[[ RECORDED INFORMATION open ]]

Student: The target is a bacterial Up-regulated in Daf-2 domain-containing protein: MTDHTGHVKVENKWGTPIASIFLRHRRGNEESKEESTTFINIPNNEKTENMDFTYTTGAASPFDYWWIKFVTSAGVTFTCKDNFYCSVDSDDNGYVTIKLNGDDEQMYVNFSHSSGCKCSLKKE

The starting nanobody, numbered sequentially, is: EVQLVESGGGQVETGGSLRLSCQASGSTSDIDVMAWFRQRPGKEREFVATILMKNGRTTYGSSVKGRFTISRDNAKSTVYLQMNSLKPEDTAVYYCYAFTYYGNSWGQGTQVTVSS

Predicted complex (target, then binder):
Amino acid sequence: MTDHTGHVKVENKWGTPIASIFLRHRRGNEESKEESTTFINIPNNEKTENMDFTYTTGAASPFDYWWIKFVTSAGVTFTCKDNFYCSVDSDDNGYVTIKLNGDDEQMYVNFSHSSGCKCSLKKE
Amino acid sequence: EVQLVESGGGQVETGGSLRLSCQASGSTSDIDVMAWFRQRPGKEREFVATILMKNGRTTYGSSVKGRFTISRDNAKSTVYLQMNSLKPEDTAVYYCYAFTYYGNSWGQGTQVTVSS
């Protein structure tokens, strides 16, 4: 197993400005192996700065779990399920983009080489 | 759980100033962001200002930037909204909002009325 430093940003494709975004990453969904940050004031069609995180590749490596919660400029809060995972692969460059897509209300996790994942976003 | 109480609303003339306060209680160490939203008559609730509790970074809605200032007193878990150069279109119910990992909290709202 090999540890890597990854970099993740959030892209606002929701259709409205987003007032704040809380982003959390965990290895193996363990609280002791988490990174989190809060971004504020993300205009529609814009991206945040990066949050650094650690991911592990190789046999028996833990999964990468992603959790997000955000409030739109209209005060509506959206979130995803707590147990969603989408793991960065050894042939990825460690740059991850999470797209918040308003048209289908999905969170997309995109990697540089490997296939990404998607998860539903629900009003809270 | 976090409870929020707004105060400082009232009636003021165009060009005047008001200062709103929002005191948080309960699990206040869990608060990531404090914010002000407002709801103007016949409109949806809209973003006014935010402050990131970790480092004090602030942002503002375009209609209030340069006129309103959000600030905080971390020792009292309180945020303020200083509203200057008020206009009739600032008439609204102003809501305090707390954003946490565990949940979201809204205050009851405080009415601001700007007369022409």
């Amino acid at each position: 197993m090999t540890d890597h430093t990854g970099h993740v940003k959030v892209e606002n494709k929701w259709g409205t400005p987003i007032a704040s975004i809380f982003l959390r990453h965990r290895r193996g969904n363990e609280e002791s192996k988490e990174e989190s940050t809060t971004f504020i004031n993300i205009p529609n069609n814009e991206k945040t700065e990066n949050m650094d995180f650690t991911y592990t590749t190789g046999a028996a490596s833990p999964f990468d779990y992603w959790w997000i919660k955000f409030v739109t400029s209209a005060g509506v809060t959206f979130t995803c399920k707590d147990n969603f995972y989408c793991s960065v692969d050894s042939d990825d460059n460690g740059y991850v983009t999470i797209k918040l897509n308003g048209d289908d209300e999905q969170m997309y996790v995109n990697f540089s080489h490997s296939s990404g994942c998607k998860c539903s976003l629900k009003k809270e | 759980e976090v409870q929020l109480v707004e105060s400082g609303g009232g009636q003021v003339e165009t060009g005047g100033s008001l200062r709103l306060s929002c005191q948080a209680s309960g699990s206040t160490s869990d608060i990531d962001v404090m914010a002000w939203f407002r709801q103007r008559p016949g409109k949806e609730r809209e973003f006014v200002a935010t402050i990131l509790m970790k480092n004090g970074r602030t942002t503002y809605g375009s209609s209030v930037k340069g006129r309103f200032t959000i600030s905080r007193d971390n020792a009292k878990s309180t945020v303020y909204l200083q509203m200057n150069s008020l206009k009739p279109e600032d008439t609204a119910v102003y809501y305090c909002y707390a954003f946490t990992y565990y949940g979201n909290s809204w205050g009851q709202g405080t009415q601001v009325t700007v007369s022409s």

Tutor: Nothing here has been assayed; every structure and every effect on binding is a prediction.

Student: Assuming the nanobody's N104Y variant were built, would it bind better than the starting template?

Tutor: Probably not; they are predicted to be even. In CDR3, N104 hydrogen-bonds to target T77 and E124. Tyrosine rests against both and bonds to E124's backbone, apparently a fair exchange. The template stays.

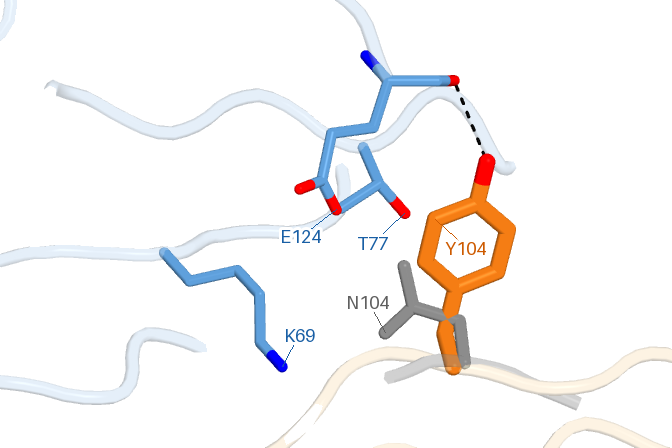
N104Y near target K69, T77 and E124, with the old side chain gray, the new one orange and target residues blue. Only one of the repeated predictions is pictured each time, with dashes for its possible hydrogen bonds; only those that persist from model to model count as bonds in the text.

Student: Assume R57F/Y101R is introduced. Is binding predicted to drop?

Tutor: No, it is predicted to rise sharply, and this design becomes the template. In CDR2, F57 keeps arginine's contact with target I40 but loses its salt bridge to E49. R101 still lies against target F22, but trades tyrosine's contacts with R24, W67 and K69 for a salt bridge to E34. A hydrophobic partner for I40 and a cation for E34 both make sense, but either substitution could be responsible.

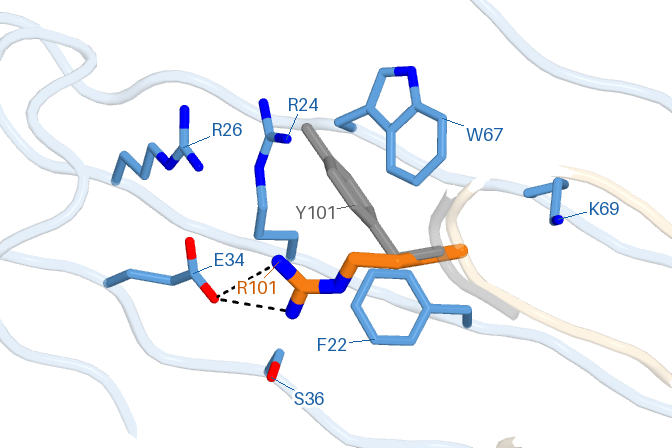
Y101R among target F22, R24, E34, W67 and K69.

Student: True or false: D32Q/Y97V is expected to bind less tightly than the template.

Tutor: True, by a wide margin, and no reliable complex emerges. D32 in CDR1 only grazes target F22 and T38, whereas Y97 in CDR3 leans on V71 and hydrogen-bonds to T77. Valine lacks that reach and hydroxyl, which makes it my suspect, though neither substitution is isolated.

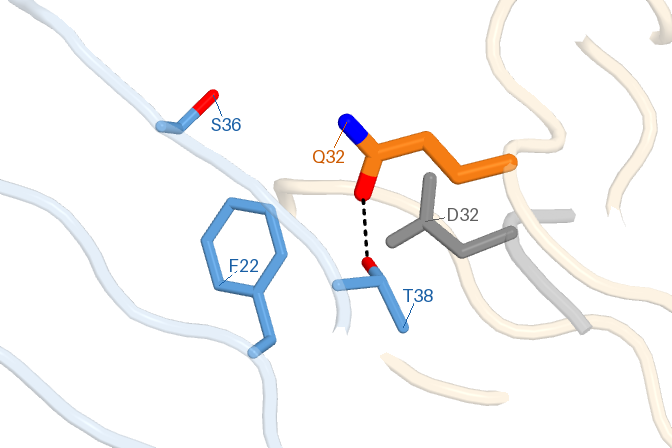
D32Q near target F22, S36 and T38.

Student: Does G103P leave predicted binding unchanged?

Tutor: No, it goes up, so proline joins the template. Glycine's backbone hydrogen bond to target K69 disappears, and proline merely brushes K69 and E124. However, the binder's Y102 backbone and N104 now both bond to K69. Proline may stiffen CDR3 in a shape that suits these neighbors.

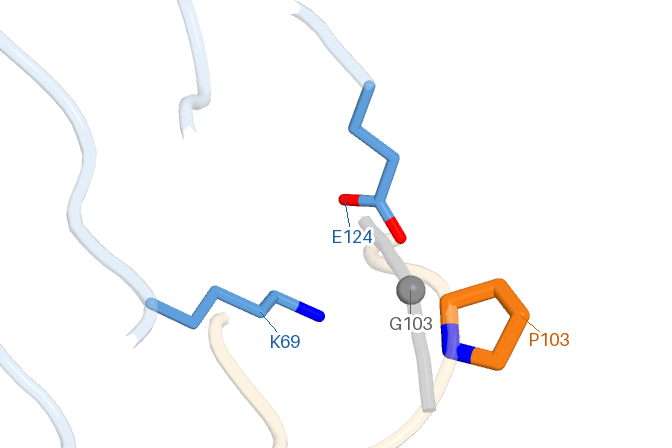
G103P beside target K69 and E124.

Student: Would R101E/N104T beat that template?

[[ RECORDED INFORMATION closed ]]

• _YOUR OBJECTIVE_: What is needed is an exact copy of the lines above, from the one containing "Tutor: Nothing here" through the one containing "Student: Assuming the", with nothing added.

• _EXERCISE OUTPUT_:
Tutor: Nothing here has been assayed; every structure and every effect on binding is a prediction.

Student: Assuming the nanobody's N104Y variant were built, would it bind better than the starting template?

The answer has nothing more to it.